Apparatus to visualize flows in superfluid $^4$He below 1 K

TL;DR

This paper presents a versatile optical apparatus designed for visualizing fluid flows in superfluid helium at temperatures as low as 0.1 K, enabling detailed particle tracking and fluorescence analysis.

Contribution

The novel apparatus allows remote control and high-resolution imaging of particles in superfluid helium at ultra-low temperatures, facilitating new experimental insights.

Findings

Visualization of particles in superfluid helium at 0.14 K

Recording and analysis of fluorescent light from helium excimers

Particle trajectories tracked at up to 990 fps

Abstract

We describe a versatile apparatus for optical observations of experimental processes at temperatures down to 0.1 K. The cooling is achieved by a wet cryostat with a dilution refrigerator on a vibrationally-isolated platform, capable of continuous rotation at angular velocity of up to 3 rad/s. The illumination light beam from lasers on a non-rotating optical table at room temperature is introduced via an optical fiber. The images are transferred to the intensified camera at room temperature through a coherent bundle of $10^5$ optical fibers giving a spatial resolution of $\sim 30 \mu$m, depending on the magnification used. The adjustment of the position of the illumination light, as well as of the focusing of the camera on the object under investigation, can be controlled remotely with the help of piezoelectric positioners. The apparatus was used for visualization of particles dispersed in superfluid helium at temperatures down to 0.14 K. In one version of experiment, fluorescent light from clouds of excimer molecules He$_2^*$, generated in liquid helium by electron impact from electrons injected by sharp field-emission tips, was recorded and analyzed.
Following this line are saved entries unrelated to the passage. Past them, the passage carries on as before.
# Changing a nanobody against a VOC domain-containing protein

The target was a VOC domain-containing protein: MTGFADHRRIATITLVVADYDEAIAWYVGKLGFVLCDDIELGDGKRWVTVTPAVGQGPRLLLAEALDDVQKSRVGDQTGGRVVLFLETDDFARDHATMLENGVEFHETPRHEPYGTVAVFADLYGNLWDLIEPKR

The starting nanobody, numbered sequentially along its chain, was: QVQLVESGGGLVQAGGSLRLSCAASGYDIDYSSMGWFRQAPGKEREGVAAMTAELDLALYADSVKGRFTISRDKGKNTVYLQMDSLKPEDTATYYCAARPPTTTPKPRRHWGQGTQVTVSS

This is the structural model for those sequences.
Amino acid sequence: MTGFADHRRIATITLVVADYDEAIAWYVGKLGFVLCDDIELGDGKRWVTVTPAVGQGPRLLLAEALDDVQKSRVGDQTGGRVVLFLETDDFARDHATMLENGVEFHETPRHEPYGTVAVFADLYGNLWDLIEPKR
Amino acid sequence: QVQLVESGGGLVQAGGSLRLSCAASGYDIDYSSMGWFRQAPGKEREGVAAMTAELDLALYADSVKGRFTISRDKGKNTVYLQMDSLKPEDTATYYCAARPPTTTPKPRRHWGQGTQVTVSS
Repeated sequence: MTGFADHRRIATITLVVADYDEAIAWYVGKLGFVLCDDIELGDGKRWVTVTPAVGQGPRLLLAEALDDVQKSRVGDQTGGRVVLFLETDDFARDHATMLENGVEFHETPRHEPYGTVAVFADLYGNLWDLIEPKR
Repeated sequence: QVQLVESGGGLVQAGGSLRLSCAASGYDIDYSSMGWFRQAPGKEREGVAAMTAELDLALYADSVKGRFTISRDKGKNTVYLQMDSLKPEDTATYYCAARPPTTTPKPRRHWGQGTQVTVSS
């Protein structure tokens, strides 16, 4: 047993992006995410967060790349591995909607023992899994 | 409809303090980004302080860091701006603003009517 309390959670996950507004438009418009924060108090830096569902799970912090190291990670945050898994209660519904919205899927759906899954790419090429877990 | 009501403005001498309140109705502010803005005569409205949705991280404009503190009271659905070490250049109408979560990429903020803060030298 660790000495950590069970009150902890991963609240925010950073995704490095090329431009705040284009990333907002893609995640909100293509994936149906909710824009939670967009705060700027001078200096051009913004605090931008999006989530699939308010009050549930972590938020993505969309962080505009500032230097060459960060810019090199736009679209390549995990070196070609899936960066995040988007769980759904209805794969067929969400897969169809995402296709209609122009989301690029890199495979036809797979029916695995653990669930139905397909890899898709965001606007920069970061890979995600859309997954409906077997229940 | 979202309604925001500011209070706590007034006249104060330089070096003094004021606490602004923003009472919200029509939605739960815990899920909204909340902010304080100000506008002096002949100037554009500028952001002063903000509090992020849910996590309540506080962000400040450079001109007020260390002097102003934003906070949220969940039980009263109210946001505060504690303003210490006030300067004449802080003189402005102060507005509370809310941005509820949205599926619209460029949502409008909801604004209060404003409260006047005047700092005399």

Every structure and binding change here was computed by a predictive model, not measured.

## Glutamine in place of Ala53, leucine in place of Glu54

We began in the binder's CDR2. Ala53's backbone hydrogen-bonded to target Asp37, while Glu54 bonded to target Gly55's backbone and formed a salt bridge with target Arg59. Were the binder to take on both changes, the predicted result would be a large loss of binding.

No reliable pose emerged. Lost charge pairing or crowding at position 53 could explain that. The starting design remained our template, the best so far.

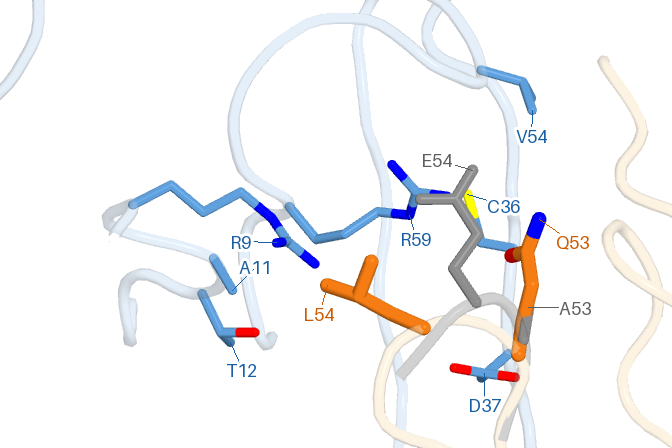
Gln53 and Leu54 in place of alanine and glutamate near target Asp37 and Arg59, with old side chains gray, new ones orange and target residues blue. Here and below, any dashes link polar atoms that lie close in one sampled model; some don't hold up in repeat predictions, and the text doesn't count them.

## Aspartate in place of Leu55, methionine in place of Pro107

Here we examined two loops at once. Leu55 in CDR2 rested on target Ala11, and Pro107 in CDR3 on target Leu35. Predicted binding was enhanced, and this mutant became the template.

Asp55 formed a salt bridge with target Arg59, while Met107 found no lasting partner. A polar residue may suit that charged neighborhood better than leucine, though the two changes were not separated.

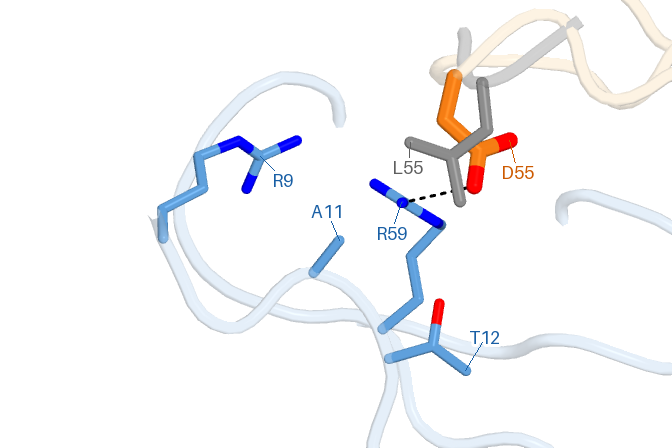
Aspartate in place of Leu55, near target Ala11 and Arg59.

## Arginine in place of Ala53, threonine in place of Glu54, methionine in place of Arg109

In another, fluorescent particles of diameters between 1 $\mu$m and 6 $\mu$m were initially loaded onto the horizontal surface of a piezoelectric crystal of LiNbO$_3$ and then injected into liquid helium by short bursts of high-amplitude oscillations at the crystal's resonant frequency 1 MHz. The particle trajectories were filmed at a frame rate of up to 990 fps and analyzed.